Я начал устало разглядывать комнату и заметил две картины в дубовых рамах – по одной с каждой стороны от каминной полки. Не принимая более участия в шутливой болтовне мистера и миссис Кримсуорт, я направил свои мысли на новый предмет. Это были портреты дамы и джентльмена, одетых по моде двадцатилетней давности. На изображение джентльмена падала тень, разглядеть его не удавалось. Зато даму озарял мягкий свет лампы под абажуром. Я сразу же узнал в этой даме мою матушку: картину я видел и раньше, в детстве, и вместе с парной ей она составляла все наследство, уцелевшее от распродажи отцовского имущества.

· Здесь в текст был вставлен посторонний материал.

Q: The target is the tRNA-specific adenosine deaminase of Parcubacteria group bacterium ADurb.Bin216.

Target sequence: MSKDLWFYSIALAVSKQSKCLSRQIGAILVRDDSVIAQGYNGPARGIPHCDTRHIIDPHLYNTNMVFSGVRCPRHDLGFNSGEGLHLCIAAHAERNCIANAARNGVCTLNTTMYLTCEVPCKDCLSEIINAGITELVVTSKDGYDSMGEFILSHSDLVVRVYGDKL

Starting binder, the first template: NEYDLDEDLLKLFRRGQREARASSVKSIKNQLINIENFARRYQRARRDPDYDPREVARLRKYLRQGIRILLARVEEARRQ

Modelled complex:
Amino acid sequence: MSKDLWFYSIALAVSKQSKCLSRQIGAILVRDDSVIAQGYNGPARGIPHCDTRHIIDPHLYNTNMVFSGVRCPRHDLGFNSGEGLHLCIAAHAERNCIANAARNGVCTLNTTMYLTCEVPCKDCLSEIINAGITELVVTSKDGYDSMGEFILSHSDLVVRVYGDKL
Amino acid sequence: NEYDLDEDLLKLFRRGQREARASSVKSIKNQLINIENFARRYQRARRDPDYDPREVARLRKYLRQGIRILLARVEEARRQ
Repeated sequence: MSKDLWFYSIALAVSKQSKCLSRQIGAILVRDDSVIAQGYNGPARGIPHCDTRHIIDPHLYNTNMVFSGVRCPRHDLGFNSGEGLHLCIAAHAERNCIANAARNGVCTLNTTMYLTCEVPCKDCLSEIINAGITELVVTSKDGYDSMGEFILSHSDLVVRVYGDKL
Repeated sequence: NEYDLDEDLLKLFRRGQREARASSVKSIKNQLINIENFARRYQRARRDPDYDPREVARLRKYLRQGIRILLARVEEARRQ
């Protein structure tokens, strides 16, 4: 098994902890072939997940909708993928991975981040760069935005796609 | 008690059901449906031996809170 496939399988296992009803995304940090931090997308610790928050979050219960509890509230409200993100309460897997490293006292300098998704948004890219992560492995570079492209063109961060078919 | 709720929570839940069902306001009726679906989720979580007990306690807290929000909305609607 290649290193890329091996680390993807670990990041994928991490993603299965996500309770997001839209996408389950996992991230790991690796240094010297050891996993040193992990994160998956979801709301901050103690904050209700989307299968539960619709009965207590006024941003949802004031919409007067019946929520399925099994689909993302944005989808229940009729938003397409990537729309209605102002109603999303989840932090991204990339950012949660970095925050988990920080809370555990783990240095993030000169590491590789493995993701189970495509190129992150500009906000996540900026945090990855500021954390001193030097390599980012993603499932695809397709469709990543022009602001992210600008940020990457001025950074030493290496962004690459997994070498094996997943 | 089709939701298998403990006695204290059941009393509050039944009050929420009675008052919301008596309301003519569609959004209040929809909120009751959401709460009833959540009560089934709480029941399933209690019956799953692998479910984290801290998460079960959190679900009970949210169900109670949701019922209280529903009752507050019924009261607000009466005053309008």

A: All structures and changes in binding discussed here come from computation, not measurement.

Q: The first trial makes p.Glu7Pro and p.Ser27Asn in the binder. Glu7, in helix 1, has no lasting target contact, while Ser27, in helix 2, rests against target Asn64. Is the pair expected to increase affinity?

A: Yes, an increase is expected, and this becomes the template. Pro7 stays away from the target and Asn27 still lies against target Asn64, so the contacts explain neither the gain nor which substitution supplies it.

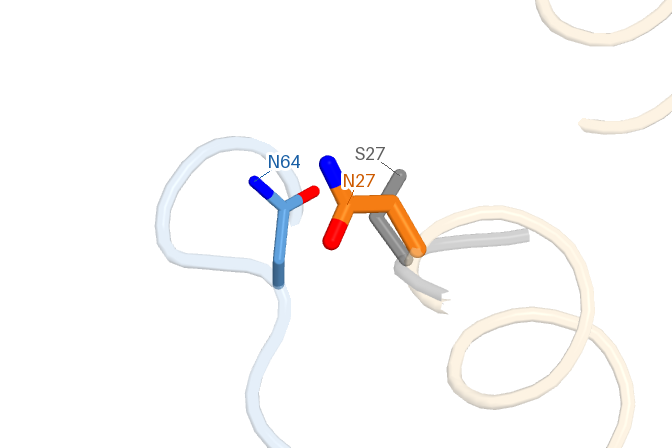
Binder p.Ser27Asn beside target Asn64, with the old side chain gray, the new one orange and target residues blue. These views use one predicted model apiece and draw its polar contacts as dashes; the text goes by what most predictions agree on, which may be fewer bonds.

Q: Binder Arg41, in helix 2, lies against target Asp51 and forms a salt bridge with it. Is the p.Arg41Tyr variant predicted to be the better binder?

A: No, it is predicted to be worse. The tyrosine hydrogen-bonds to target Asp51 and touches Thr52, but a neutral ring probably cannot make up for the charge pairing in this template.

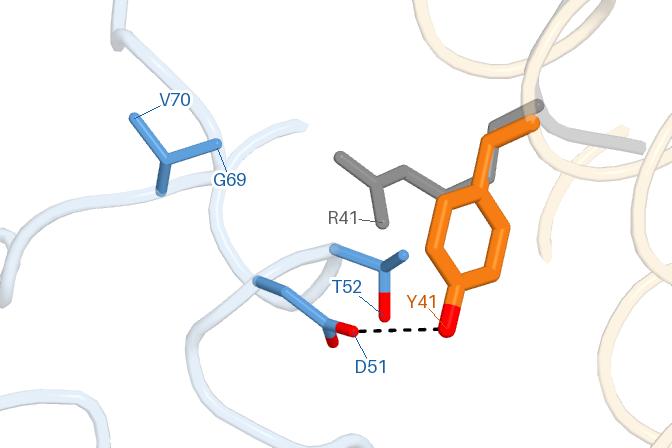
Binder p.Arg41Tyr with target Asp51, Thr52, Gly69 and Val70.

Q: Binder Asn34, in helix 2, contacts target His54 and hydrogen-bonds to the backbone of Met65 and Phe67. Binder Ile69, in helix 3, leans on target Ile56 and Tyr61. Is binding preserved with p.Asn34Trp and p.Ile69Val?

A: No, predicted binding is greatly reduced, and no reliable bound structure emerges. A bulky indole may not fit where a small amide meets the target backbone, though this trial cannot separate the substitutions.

Помню, мне и в детстве нравилось матушкино лицо, но тогда я не понимал всей его прелести. Теперь же, зная, насколько редко встречаются подобные лица в мире, я сумел оценить его задумчивое и вместе с тем ласковое выражение. Взгляд серьезных серых глаз завораживал меня, черты лица свидетельствовали о глубине и нежности чувств. Жаль, что это была всего лишь картина.
Вскоре я оставил мистера и миссис Кримсуорт наедине, слуга проводил меня в спальню. Закрыв дверь отведенной мне комнаты, я отгородился от всего мира, в том числе и от тебя, Чарлз.
На этом прощаюсь,
Уильям Кримсуорт».
Это письмо так и осталось без ответа: не успев получить его, мой друг был назначен на правительственный пост в одну из колоний и уже направлялся к будущему месту службы. Дальнейшая судьба Чарлза мне неизвестна.
Досуг, которым я располагаю и который намеревался потратить ради пользы одного только друга, теперь я посвящу широкой публике. В моем повествовании нет ничего захватывающего, а тем более удивительного, однако оно может вызвать интерес у тех, кто, избрав ту же стезю, что и я, найдет в моем опыте неоднократные отражения собственного. Приведенное выше письмо служит к нему вступлением. Итак, я продолжаю.